● TASK ITEM
Look through the material below. Return exactly the lines from the one with "## 2. L to R at position 22" through the one with "The target is", both included.

[Start of section]

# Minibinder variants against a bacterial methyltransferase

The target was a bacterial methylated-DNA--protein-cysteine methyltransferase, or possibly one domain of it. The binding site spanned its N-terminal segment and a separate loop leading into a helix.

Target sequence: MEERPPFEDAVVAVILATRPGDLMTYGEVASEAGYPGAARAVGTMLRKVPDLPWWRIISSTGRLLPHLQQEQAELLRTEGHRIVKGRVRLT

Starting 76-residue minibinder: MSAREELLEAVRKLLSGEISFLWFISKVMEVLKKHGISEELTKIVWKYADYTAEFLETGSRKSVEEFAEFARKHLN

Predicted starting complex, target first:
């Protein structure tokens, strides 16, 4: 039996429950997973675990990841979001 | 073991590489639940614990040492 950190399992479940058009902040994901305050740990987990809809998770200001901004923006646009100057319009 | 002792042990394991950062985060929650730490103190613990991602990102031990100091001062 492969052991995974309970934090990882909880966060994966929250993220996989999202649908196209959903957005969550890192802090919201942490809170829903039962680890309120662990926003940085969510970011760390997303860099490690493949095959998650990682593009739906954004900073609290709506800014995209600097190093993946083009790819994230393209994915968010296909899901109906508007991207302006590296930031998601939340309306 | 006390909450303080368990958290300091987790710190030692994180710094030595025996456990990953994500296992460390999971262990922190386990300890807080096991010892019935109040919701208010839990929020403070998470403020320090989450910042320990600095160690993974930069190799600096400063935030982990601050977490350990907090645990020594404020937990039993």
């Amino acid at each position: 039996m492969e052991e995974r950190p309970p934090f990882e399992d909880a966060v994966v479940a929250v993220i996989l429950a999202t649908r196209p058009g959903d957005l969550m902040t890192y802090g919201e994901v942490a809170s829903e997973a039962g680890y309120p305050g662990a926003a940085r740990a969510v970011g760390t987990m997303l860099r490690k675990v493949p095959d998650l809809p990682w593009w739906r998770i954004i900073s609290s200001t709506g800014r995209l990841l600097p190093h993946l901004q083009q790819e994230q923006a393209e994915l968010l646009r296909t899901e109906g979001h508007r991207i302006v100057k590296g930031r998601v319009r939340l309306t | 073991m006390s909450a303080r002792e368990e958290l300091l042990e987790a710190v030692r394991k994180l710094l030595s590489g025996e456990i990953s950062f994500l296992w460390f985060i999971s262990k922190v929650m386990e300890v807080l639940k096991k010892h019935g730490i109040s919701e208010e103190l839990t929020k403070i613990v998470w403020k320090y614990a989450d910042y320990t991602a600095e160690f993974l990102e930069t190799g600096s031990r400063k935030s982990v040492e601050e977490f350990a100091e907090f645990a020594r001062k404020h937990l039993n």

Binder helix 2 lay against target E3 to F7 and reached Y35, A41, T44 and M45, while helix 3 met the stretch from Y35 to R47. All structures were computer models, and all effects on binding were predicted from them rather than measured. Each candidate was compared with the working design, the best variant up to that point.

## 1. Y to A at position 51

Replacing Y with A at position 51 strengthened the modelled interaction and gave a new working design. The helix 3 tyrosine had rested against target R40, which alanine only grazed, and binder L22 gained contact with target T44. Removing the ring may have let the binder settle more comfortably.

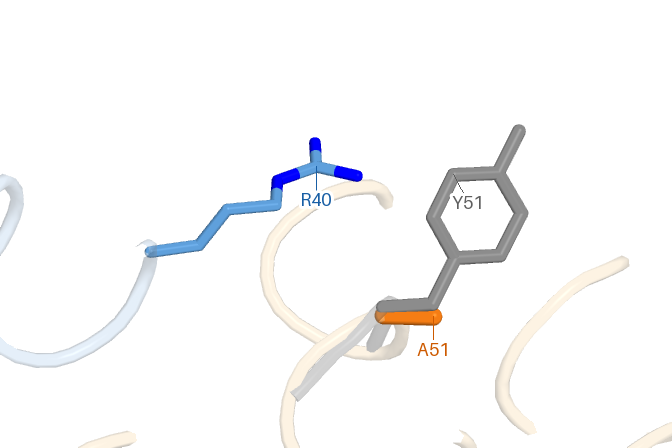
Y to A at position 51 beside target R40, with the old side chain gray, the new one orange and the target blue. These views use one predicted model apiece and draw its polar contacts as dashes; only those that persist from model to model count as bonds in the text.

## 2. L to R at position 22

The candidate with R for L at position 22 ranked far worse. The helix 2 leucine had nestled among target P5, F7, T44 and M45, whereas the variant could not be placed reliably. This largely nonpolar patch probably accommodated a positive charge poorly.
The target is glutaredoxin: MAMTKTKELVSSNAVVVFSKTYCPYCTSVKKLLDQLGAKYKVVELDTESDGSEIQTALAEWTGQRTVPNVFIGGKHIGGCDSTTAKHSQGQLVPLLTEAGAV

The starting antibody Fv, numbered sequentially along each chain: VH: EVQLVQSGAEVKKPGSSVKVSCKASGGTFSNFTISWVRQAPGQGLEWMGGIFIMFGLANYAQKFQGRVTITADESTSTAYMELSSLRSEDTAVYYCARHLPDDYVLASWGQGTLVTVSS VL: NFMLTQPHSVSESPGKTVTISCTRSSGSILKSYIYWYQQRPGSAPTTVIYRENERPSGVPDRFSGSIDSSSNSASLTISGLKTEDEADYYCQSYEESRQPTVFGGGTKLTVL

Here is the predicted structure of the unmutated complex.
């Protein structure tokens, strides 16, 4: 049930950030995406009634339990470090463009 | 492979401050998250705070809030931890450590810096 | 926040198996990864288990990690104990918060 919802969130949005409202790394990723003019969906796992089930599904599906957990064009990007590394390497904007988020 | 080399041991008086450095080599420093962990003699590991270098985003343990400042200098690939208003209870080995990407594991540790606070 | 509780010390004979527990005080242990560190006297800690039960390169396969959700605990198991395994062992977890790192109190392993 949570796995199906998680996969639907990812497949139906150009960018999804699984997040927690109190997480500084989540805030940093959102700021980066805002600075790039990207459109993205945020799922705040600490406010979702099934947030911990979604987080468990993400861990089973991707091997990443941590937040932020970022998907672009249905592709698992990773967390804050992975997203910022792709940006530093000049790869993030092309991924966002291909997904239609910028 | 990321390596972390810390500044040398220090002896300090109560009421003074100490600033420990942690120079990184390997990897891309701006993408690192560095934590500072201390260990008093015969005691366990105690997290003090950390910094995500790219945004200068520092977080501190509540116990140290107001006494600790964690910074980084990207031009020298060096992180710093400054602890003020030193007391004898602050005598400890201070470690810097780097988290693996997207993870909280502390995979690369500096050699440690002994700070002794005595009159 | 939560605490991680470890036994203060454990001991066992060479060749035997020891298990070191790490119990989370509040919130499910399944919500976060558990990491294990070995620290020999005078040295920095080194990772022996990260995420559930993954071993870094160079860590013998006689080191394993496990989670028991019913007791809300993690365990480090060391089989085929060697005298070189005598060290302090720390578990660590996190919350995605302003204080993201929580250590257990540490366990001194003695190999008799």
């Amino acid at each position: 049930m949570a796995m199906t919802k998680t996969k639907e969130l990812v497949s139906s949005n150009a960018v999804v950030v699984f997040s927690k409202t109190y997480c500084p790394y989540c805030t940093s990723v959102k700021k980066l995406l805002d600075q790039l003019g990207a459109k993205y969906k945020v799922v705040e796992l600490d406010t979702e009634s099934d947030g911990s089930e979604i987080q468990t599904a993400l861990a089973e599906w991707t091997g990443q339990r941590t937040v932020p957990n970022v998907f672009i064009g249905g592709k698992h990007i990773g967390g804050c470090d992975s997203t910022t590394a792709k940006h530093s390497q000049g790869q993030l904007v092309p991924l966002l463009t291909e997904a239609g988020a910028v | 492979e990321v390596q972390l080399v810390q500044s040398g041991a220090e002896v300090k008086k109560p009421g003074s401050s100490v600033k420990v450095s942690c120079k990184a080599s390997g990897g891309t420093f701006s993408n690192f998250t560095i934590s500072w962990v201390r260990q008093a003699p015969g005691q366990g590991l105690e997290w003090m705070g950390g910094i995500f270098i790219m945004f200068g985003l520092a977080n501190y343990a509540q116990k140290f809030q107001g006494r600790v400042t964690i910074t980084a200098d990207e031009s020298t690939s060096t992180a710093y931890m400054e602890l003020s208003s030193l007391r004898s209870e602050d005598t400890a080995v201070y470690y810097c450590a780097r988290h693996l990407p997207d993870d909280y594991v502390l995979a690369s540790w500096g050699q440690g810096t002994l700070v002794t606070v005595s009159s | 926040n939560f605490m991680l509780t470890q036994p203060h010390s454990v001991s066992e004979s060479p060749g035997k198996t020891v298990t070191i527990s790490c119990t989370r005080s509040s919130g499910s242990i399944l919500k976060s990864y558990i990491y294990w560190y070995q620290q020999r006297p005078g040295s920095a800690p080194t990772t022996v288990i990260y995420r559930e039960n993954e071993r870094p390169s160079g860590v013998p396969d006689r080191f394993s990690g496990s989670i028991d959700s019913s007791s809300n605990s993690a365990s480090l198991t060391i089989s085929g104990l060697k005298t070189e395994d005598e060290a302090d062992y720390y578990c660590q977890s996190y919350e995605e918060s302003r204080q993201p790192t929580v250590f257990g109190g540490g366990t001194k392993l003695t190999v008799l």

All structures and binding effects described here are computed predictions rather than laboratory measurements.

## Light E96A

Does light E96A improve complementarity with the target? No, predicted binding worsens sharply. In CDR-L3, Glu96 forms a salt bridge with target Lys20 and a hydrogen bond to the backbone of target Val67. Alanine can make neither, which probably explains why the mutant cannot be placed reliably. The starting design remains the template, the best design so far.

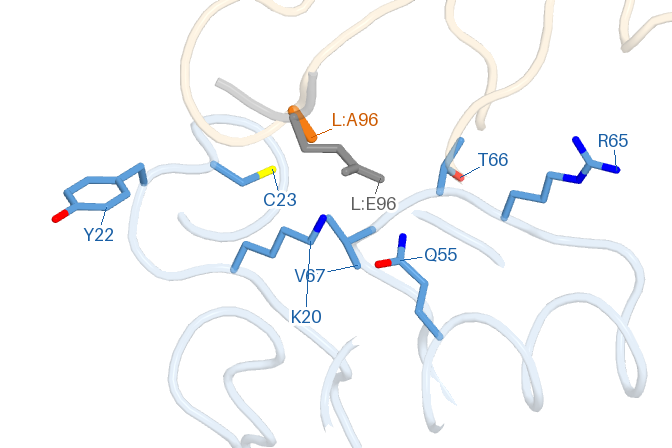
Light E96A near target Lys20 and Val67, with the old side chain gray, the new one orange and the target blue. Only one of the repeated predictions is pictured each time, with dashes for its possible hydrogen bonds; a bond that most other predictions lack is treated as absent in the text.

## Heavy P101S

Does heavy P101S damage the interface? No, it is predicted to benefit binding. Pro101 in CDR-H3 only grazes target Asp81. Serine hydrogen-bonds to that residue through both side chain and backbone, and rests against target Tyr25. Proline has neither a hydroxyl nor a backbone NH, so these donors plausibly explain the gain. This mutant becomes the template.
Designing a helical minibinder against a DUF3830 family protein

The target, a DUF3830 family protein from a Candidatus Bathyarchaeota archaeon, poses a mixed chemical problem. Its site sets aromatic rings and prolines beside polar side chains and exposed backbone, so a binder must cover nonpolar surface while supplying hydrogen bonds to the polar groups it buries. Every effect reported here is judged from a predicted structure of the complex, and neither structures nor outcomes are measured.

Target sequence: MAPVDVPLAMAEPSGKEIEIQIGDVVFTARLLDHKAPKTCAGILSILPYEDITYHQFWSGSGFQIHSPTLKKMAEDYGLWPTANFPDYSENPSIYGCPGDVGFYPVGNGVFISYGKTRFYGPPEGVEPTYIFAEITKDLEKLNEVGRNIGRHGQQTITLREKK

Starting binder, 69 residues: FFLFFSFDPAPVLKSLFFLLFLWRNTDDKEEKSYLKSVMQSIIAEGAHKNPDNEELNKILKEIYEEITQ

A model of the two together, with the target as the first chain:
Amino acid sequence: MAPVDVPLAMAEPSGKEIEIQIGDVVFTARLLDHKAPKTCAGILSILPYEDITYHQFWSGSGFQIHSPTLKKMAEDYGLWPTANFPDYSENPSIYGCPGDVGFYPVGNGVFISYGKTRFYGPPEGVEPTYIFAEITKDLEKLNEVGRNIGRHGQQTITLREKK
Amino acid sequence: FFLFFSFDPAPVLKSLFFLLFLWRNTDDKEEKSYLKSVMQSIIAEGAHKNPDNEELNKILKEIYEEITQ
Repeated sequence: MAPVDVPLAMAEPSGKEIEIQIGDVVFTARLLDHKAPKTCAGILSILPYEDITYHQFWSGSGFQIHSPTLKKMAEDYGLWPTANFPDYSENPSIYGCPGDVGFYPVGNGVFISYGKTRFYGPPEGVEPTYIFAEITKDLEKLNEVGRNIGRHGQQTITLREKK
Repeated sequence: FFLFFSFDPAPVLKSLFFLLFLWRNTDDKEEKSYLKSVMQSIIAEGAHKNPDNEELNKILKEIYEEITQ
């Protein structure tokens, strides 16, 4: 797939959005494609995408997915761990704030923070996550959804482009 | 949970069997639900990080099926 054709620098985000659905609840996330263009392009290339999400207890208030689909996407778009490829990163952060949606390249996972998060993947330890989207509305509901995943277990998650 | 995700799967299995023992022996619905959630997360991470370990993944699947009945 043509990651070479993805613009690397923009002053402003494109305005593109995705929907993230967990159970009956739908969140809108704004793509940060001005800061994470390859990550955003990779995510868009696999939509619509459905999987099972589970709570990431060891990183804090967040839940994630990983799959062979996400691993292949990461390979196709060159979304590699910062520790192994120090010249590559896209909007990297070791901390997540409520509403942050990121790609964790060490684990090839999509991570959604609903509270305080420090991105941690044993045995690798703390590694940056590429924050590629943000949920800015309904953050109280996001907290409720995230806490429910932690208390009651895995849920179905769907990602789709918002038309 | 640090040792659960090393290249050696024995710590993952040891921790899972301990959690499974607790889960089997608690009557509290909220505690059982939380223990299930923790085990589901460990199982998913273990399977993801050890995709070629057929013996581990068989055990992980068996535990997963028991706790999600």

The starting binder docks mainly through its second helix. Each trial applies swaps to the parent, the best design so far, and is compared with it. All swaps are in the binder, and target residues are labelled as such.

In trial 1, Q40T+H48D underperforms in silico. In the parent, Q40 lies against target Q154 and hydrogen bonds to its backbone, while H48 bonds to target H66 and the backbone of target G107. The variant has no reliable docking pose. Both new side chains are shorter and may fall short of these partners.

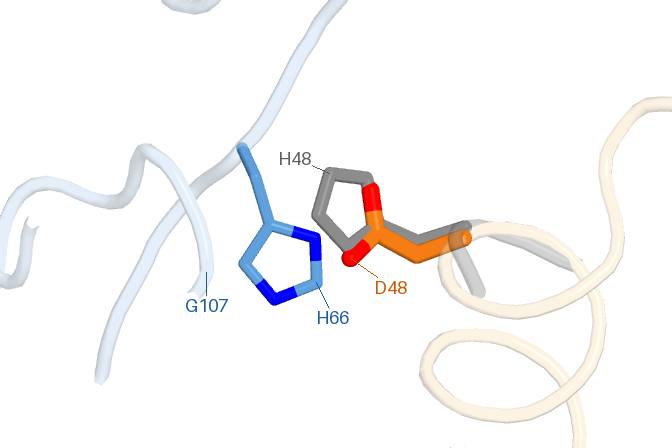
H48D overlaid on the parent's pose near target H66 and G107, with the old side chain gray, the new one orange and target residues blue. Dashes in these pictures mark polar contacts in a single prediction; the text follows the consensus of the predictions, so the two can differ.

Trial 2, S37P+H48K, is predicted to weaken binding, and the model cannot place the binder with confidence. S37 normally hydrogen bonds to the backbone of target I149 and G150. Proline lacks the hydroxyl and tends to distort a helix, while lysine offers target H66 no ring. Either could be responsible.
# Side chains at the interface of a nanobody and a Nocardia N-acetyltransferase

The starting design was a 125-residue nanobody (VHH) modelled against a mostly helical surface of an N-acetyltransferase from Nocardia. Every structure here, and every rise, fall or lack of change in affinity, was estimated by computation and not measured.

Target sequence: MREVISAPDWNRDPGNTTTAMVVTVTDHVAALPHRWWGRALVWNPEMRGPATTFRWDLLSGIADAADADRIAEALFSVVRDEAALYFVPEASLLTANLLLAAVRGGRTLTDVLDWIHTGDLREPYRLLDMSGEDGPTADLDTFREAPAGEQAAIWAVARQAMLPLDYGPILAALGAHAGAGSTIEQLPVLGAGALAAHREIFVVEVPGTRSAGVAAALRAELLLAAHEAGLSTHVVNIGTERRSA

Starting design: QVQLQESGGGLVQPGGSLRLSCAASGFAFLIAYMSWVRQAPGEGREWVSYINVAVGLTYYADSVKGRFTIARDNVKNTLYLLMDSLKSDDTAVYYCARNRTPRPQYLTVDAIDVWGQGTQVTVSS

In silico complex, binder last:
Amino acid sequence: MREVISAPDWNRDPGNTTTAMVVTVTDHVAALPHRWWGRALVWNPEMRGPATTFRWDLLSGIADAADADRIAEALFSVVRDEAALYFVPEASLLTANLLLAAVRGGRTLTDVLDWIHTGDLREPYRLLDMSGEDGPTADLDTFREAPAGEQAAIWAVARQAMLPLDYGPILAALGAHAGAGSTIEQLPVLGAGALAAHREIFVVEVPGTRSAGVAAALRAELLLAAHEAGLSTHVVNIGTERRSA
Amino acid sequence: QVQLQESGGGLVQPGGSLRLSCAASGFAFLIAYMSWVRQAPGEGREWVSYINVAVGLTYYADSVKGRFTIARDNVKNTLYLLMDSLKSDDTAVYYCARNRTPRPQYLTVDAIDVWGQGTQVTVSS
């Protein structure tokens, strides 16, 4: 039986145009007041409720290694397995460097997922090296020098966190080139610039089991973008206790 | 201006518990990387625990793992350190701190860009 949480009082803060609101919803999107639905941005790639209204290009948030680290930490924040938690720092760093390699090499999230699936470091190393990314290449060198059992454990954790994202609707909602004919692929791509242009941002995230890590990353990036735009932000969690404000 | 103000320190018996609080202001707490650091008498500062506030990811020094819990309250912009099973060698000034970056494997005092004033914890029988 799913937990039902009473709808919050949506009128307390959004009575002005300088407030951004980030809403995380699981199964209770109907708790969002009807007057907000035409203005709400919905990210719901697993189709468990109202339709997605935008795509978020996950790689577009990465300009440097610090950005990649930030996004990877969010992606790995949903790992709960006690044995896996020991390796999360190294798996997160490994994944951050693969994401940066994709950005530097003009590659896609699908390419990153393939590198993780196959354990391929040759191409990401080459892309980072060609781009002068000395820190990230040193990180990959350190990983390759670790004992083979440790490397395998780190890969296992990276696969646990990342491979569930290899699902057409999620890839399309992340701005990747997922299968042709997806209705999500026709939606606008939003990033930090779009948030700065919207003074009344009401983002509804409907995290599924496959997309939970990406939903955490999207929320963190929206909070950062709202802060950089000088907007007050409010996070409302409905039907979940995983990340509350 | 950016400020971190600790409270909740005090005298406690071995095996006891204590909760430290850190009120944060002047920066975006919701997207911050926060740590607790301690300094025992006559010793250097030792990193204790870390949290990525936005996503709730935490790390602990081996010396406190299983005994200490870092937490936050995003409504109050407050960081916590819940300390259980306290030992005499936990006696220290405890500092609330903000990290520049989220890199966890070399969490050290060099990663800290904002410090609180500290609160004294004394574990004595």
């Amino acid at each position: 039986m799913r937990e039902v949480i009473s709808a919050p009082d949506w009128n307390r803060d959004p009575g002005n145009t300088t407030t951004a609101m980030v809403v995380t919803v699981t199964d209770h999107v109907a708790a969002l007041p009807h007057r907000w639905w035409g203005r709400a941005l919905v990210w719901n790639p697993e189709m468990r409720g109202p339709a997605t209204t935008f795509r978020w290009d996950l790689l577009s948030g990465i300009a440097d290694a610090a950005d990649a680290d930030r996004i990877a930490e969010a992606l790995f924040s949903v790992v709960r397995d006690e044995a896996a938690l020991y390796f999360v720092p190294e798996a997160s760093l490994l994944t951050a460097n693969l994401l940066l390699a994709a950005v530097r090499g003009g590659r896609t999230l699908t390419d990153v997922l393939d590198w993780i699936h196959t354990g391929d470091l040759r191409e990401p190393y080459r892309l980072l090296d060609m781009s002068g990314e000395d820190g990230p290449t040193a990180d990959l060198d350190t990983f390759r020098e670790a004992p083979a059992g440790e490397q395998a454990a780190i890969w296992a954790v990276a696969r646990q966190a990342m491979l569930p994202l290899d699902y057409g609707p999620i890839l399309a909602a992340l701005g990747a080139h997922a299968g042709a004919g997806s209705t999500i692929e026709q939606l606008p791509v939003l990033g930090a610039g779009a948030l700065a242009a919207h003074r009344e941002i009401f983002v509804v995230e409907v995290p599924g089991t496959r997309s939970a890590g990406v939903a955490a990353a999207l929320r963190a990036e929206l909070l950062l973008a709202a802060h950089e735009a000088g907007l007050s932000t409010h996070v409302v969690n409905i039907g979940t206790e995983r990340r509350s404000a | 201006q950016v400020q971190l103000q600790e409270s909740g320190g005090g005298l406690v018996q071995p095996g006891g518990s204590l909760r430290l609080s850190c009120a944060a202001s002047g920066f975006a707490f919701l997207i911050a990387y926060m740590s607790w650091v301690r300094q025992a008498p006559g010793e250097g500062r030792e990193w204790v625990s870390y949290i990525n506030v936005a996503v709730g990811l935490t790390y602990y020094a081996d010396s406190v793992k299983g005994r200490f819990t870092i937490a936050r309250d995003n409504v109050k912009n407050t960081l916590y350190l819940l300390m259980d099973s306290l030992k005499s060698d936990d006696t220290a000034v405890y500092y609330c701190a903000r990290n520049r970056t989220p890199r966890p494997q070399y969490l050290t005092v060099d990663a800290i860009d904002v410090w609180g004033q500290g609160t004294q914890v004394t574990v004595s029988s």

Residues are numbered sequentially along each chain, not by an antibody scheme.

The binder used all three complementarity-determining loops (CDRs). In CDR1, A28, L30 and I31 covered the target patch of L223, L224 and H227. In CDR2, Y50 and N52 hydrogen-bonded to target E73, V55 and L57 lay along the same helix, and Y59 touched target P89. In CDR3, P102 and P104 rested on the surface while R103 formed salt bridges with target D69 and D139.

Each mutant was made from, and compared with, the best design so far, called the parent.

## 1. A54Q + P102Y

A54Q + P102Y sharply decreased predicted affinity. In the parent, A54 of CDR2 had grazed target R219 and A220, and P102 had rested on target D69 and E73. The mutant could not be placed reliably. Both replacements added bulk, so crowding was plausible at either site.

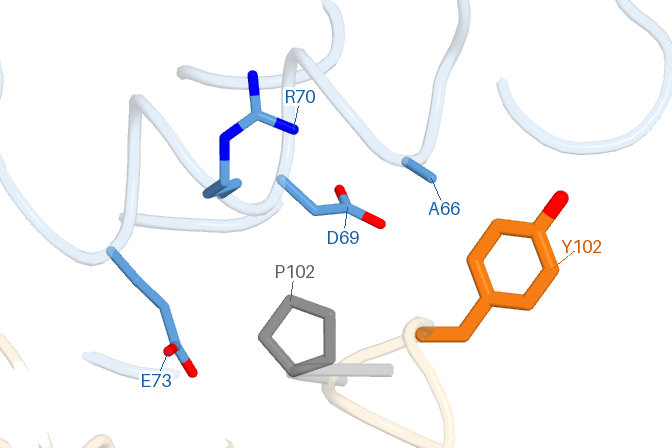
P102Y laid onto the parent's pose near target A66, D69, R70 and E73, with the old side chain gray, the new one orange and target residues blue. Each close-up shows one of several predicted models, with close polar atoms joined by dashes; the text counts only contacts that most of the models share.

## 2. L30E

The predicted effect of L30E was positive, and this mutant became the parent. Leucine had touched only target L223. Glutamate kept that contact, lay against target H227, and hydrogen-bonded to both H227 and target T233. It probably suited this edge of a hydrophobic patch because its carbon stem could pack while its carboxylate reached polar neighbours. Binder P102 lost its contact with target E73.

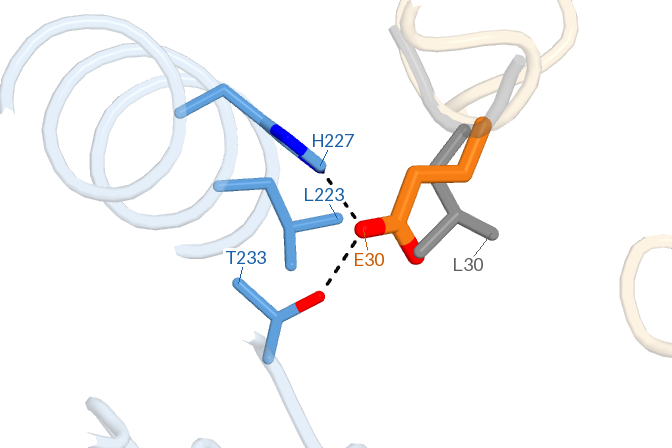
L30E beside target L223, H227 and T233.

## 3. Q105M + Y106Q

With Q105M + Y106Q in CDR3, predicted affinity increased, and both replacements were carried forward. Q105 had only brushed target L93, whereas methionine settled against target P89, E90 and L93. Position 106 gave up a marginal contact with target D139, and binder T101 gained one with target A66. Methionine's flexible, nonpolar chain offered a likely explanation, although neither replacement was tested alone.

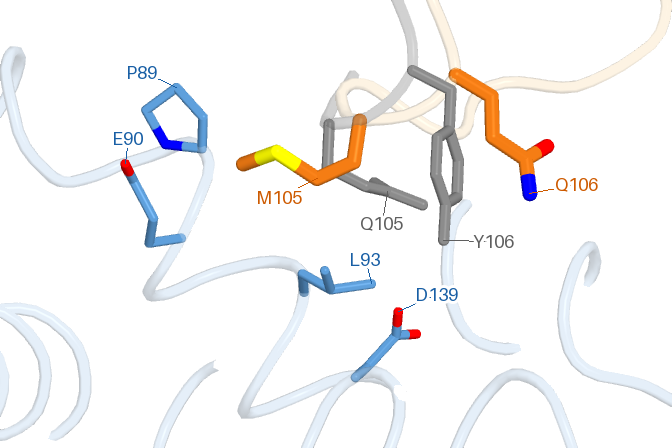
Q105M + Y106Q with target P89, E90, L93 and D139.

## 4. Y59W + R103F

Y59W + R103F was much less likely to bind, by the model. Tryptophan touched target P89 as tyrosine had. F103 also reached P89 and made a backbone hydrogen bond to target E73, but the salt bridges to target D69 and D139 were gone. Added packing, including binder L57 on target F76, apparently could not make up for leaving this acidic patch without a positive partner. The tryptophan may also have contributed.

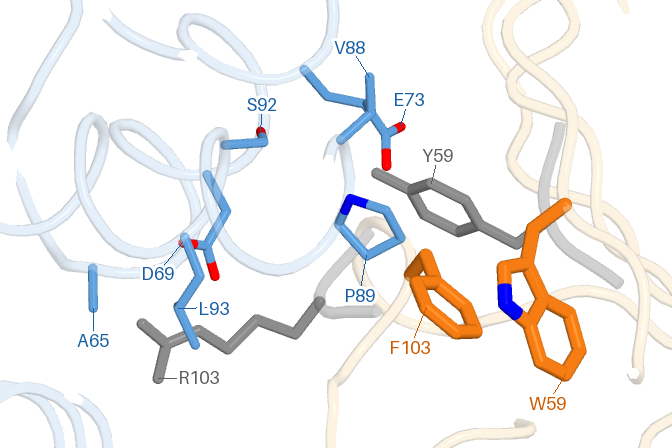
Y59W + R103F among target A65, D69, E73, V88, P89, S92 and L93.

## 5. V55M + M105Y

[End of section]

● TASK SOLUTION
## 2. L to R at position 22

The candidate with R for L at position 22 ranked far worse. The helix 2 leucine had nestled among target P5, F7, T44 and M45, whereas the variant could not be placed reliably. This largely nonpolar patch probably accommodated a positive charge poorly.
The target is glutaredoxin: MAMTKTKELVSSNAVVVFSKTYCPYCTSVKKLLDQLGAKYKVVELDTESDGSEIQTALAEWTGQRTVPNVFIGGKHIGGCDSTTAKHSQGQLVPLLTEAGAV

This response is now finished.